The neo-liberal government’s succession in the last decade of the 20th century and the beginning of the 21st has left the government of Daniel Ortega a devastated Nicaragua and sinking into poverty, with important challenges to confront. The new army seems to show their willingness to assume the challenges.

FROM THE ELECTORAL DEFEAT OF THE SANINISTA REVOLUTION, three neo-liberal governments reached power, in 1990, 1996, and 2001. During these years, the country was dismantled to the foundations. In 1990, Sandinistism entered more than 300 state-owned companies into the new government; in 1995 none remained. Also, their last aerial line of their national flag, their fishing industry fleet and the merchant navy disappeared; or was the centenary and beautiful locomotive of the last railway in the country saved from the banquet of national goods.The largest industrial effort never saw Nicaragua’s history or was settled. The complete agricultural industry of Valle de Sébaco, the Timal sugar ingenuity, the Chiltepe lacteal project and the African palm tree project, which estimates to hundreds of millions of dollars, were demolished. They privatized natural resources, the telephone company, electric energy, the national cement industry and the bus industry. The state reduced a minimal bureaucracy, dedicated to completing the structural plans of the International Monetary Funds (IMF), that had positive macroeconomic results, but with a devastating social cost.

Some manipulated and dark privatizations, in benefit of linked groups to the power, gave place to a galloping corruption that the ex-president, Arnoldo Alemán, took to jail. Who is a visible leader, but it is not the last or the worst, of an enormous pyramid of corruption. The summary of the IMF’s structural plans, the dismantlement of the State and the corruption induced the collapse of the country. With the collapse, the largest immigration of the national history followed; close to two million Nicaraguans have abandoned their native country.

Today, the remittances of this emigration built the first and most essential source of currencies; the oxygen tube that hinders the national suffocation.

THE WAY AHEAD
Last January, Daniel Ortega received a State in bankruptcy: 80 per cent of the population lives in poverty or extreme poverty, with a 50 per cent illiteracy rate and health services in a disastrous situation, schools without notebooks and a country without industries or infrastructures. The lack of investment in the energy area remains semi-paralyzed and since 2006, Nicaragua has had daily blackouts that exceed six hours. The brutal deforestation has damaged many hydric reserves that departmental capitals like Juigalpa have remained, literally, without water.

In order to confront so many disasters the Sandinista government has seen bound to ask with extreme urgency for external support.

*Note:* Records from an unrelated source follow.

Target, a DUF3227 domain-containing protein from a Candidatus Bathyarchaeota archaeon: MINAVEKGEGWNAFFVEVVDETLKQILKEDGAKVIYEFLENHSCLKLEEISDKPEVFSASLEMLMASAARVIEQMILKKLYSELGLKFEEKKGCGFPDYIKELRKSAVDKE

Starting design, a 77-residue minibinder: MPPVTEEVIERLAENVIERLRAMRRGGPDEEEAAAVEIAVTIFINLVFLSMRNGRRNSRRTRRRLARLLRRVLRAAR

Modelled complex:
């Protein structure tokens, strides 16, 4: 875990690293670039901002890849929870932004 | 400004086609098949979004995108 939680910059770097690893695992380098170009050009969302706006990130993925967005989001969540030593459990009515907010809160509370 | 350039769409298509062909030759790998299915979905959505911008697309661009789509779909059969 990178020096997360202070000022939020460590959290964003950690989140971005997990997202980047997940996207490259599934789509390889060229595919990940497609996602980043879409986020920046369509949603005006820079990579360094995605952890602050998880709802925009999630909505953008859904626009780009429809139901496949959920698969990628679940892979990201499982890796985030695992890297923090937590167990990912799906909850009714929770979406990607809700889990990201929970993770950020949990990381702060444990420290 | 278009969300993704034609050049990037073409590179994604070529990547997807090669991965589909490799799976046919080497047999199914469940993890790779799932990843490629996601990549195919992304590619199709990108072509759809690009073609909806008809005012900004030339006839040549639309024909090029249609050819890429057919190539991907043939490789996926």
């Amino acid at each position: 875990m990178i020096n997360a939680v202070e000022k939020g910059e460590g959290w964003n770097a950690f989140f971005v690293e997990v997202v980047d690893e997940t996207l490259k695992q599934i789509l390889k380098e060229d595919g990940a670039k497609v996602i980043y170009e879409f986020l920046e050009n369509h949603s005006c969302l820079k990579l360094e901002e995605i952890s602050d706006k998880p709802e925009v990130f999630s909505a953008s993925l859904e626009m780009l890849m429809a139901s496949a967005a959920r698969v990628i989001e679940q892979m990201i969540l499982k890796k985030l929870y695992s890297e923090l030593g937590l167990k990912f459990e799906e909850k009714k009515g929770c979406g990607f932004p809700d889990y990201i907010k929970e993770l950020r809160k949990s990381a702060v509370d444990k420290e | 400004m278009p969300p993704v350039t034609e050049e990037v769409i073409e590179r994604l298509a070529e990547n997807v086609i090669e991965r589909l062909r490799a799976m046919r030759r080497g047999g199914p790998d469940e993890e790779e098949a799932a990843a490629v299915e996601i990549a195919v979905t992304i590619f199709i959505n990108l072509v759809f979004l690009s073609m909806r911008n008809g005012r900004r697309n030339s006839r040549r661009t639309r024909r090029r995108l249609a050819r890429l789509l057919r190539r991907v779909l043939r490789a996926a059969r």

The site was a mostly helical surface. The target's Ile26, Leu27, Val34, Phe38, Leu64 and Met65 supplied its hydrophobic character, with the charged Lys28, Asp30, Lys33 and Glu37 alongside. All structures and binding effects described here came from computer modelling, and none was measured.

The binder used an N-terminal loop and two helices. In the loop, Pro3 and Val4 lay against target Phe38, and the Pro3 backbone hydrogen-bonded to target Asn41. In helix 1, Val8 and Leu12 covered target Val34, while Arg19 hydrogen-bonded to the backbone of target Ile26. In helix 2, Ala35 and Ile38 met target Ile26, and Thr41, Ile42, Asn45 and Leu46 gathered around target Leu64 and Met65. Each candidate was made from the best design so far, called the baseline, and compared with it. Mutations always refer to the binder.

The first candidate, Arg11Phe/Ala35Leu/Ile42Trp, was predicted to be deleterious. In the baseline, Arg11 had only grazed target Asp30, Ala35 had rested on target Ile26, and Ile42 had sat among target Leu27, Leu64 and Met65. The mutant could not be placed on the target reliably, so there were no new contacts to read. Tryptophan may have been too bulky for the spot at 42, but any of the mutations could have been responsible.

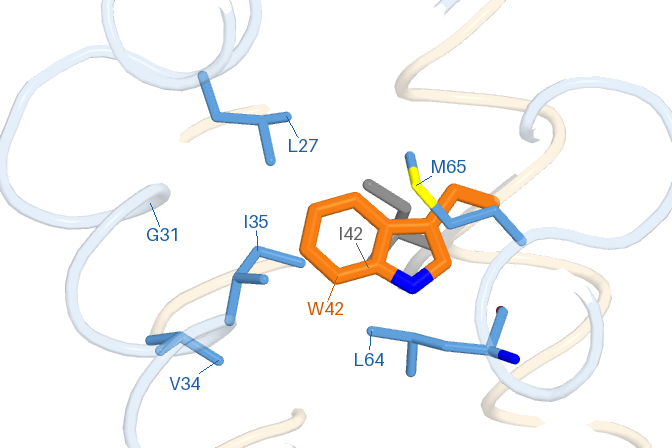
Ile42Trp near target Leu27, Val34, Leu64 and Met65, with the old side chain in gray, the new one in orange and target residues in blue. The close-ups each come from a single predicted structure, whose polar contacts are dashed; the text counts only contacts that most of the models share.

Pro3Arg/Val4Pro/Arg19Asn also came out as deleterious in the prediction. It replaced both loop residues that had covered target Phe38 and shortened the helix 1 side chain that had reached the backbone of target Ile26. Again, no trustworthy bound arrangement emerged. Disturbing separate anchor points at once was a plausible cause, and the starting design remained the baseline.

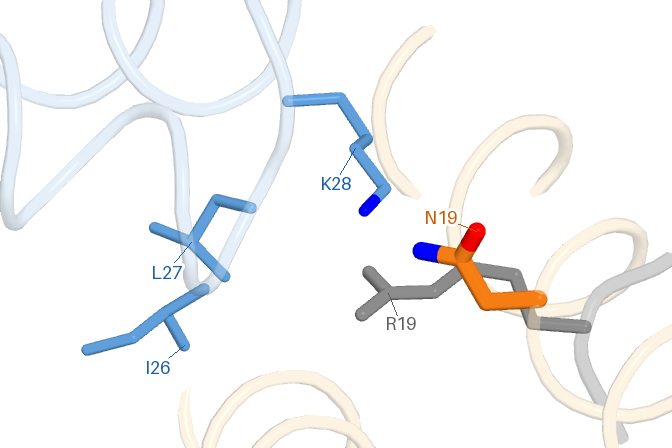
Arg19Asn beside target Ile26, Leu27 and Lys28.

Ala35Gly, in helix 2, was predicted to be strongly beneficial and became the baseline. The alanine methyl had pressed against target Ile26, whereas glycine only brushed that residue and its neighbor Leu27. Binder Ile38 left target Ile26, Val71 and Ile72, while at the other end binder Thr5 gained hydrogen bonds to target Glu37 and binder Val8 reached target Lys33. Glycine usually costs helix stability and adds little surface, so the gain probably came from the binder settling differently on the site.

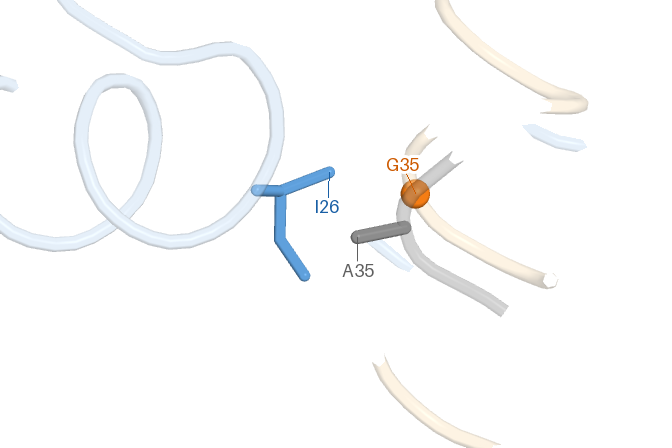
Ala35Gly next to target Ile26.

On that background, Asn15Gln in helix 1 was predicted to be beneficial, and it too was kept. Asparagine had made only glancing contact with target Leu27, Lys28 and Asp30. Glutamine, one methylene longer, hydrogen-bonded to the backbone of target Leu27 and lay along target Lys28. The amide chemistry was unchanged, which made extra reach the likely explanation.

The first in coming were Venezuela, in the energy field, and Cuba, in health and education. They have assigned large parties to the area of health in order to solve the most urgent problems, and have put in march a plan against hunger that destroys the most abandoned areas in Nicaragua, especially the peasants. Furthermore, the government should also have the reconstruction and construction of roadways and streets prioritized and to get the production of isolated zones and to take the services of the State.

Given the extreme kneeling of the country, the government has alienated foreign investment, the most outstanding case being of the largest Mexican business, Carlos Slim, who has announced investments of 250 million dollars. They have also signed agreements with Venezuela, Cuba and Iran and have sought to establish a framework of respect with the United States, which finally has been obtained.

Applying a policy that adds up and does not abate, Nicaragua signed an agreement of free trade with the United States and joined the Bolivarian Alternative of the Americas (ALBA). They want to stretch their relations with the MERCOSUR and firmly support the signature of accord of association between Central America and the European Union. The government has also put in march an austere political salary. In a country where the ex-president Bolaos charged more than twenty thousand dollars monthly, the president Ortega has imposed a maximum limit of 3,200 dollars to public salaries.

Since they can be collected, not an easy task, the framework to manoeuvre is very tight and the middle more than scarce. But the will to assume the challenge exists and the resources look where they are. Time will show the effects. Perhaps it is possible to do, in this second government period, what the war hindered in the 80’s.